## Aim of the task
Beneath this task are records; count the lines among them that contain the word "nanobody" and answer with the number only.

## Task inputs
:::::
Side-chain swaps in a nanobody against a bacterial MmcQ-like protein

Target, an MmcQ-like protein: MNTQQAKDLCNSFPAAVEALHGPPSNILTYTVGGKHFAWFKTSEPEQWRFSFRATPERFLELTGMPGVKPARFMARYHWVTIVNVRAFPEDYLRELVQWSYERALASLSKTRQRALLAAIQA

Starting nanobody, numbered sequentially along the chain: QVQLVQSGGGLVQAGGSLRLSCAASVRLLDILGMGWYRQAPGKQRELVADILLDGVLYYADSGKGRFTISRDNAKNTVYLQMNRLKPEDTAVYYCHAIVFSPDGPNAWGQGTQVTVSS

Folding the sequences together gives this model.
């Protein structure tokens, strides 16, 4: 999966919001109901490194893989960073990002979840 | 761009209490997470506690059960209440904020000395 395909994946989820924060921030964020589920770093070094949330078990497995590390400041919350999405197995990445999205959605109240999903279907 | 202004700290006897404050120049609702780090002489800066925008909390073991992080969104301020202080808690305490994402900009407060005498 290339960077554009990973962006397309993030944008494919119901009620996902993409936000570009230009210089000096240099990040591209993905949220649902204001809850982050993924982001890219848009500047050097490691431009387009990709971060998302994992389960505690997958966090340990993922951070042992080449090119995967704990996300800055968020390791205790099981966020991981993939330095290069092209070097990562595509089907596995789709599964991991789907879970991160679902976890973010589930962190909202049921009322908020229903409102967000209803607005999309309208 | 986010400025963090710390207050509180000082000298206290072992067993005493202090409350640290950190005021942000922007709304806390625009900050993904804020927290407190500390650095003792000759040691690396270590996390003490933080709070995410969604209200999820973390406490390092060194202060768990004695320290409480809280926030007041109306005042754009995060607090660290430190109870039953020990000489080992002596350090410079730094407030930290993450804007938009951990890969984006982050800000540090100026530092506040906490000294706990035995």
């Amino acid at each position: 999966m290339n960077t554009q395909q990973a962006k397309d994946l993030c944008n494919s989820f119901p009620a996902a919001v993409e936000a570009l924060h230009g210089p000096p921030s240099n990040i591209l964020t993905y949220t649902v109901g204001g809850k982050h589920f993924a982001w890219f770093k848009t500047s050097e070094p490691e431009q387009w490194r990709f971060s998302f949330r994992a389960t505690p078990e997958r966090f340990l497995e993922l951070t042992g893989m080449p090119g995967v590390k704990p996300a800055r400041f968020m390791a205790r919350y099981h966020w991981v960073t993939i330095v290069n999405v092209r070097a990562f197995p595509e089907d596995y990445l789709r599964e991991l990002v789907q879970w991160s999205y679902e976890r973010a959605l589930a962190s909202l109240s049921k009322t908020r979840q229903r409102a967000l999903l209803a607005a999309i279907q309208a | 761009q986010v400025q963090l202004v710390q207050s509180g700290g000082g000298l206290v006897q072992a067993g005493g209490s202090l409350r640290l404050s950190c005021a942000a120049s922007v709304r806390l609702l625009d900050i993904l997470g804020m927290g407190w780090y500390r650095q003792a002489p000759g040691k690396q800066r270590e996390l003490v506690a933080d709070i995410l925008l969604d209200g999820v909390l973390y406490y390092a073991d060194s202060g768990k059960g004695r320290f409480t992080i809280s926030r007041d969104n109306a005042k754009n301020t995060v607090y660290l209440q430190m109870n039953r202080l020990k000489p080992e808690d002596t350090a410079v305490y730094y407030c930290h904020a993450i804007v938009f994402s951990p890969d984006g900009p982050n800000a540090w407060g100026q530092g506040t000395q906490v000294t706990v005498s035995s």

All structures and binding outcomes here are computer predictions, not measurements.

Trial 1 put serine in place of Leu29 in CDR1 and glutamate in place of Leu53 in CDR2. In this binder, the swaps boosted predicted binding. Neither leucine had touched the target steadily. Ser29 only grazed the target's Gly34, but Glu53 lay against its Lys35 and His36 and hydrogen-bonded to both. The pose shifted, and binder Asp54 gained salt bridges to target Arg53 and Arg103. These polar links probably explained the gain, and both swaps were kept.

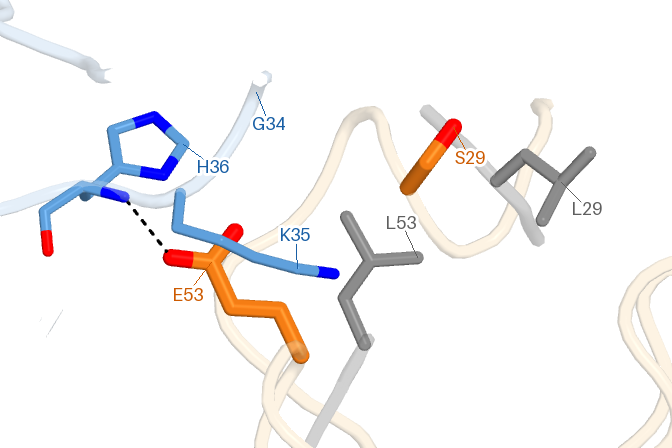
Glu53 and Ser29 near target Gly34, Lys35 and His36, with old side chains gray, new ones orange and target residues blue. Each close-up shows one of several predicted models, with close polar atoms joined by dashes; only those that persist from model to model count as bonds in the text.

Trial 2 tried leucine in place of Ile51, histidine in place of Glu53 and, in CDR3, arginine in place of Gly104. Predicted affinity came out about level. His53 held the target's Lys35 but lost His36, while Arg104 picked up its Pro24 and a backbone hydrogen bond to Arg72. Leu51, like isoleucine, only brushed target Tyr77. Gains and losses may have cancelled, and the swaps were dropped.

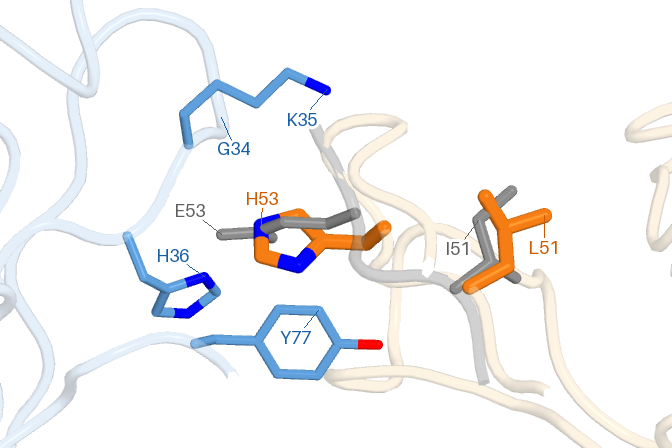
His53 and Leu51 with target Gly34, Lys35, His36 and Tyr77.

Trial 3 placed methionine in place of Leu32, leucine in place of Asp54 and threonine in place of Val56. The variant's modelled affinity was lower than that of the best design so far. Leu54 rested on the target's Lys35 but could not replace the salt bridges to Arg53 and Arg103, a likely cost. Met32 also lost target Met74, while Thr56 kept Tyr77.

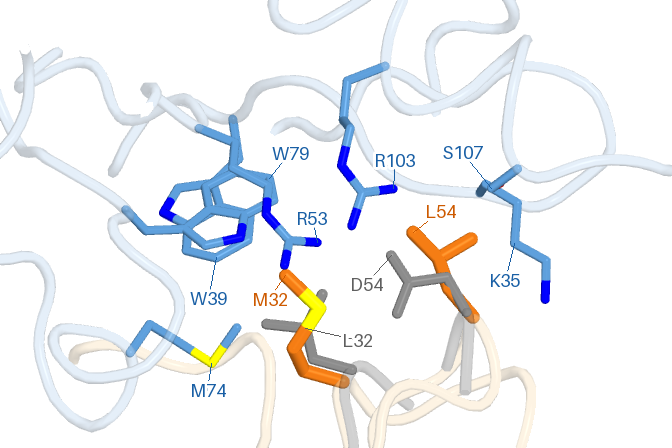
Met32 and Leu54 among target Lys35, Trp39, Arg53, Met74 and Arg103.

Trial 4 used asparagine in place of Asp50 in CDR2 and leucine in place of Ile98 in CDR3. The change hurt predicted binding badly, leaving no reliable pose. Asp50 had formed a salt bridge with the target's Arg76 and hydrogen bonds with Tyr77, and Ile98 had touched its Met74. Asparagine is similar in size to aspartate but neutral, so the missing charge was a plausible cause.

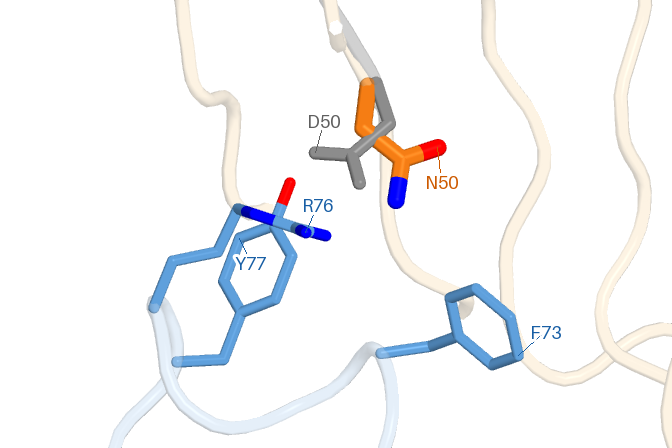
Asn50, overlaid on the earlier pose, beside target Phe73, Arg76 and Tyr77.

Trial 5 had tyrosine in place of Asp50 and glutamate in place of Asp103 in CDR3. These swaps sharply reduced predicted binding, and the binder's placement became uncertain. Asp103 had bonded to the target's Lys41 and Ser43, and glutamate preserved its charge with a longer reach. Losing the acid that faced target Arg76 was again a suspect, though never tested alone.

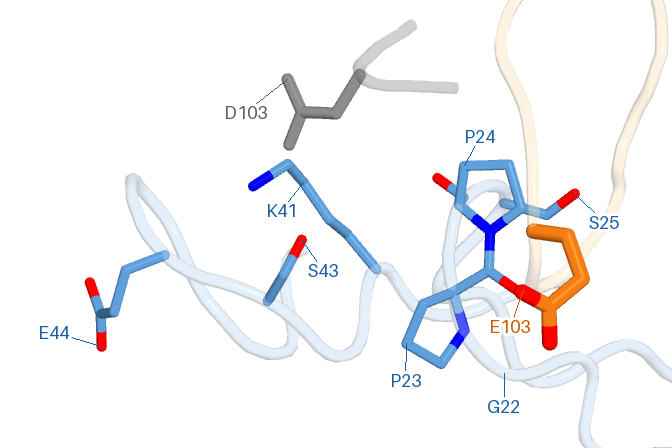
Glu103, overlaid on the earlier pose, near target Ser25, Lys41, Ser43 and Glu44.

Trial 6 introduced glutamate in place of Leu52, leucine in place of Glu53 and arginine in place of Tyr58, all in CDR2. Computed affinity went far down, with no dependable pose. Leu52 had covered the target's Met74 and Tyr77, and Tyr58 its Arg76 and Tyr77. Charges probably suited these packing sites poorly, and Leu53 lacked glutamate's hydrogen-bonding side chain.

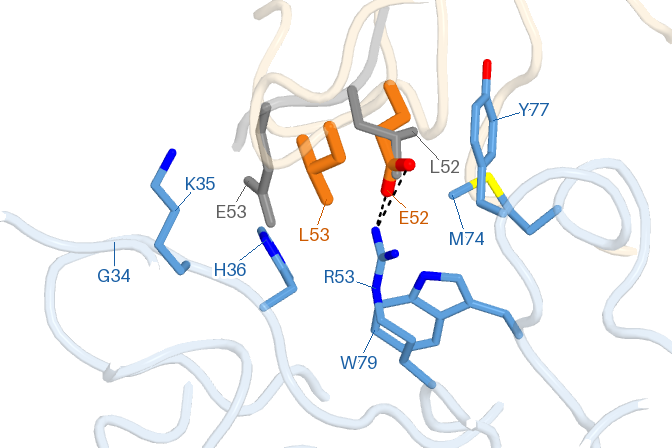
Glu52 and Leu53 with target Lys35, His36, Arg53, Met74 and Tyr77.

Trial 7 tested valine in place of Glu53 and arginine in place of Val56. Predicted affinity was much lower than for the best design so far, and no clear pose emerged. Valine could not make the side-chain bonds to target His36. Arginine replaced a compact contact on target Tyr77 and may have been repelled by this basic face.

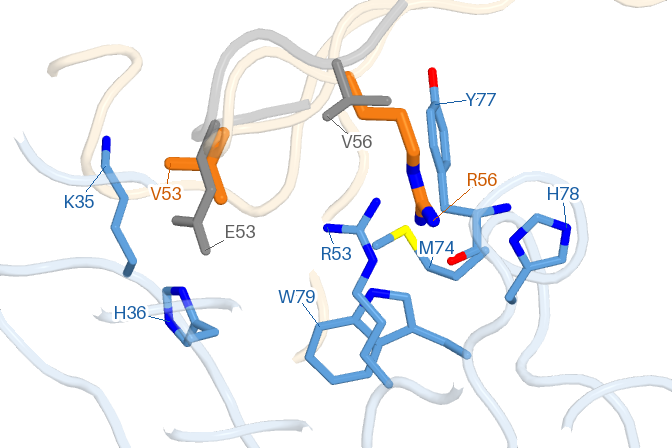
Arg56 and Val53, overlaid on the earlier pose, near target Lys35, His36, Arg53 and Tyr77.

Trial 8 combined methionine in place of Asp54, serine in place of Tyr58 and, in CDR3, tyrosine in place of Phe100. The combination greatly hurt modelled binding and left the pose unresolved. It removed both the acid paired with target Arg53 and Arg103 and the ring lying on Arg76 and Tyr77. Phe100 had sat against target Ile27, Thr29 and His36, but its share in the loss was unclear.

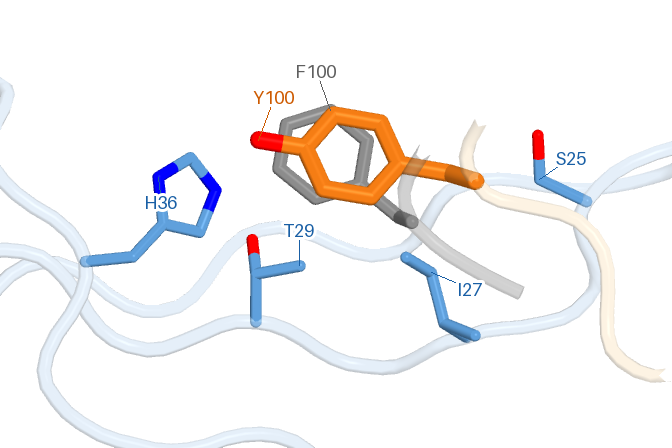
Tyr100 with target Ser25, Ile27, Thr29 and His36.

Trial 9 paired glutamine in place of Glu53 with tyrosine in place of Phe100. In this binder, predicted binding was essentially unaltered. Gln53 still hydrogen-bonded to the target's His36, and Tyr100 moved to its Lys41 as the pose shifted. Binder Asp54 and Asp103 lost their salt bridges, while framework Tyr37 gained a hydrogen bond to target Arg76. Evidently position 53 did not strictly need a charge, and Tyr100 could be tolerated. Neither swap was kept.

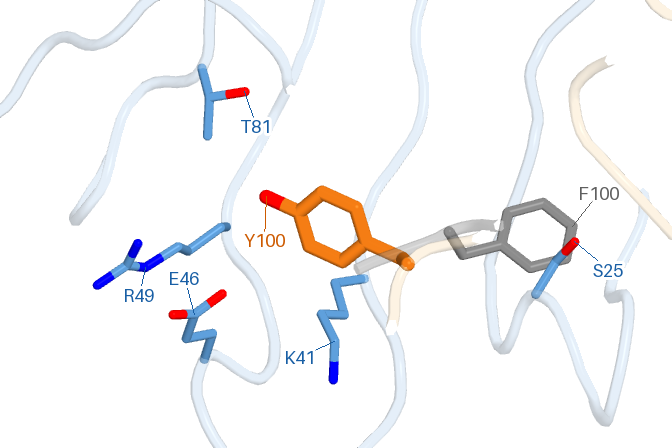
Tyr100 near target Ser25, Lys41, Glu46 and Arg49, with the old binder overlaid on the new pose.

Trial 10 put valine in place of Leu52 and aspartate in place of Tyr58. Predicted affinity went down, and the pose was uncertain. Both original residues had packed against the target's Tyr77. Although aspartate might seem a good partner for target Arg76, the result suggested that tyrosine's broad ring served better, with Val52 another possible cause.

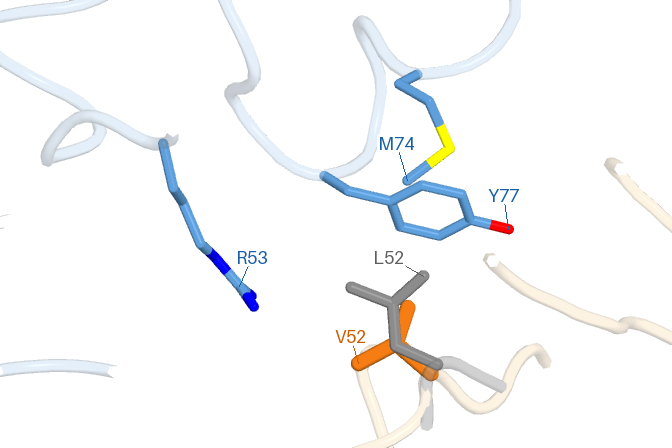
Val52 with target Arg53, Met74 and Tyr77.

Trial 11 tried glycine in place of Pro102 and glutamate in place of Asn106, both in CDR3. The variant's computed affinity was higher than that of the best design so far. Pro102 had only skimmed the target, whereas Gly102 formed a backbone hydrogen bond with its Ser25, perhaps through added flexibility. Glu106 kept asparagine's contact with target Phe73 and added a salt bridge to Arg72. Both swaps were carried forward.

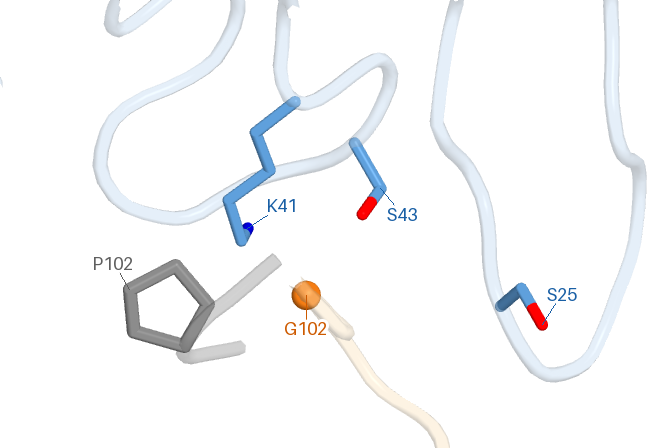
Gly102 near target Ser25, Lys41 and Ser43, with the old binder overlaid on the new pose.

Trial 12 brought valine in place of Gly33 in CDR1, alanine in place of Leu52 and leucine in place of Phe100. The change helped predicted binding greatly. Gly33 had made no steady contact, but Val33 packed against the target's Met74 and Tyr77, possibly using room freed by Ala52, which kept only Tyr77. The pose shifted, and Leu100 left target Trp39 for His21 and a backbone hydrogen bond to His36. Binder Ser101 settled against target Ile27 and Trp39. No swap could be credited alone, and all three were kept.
:::::
## Expected answer
2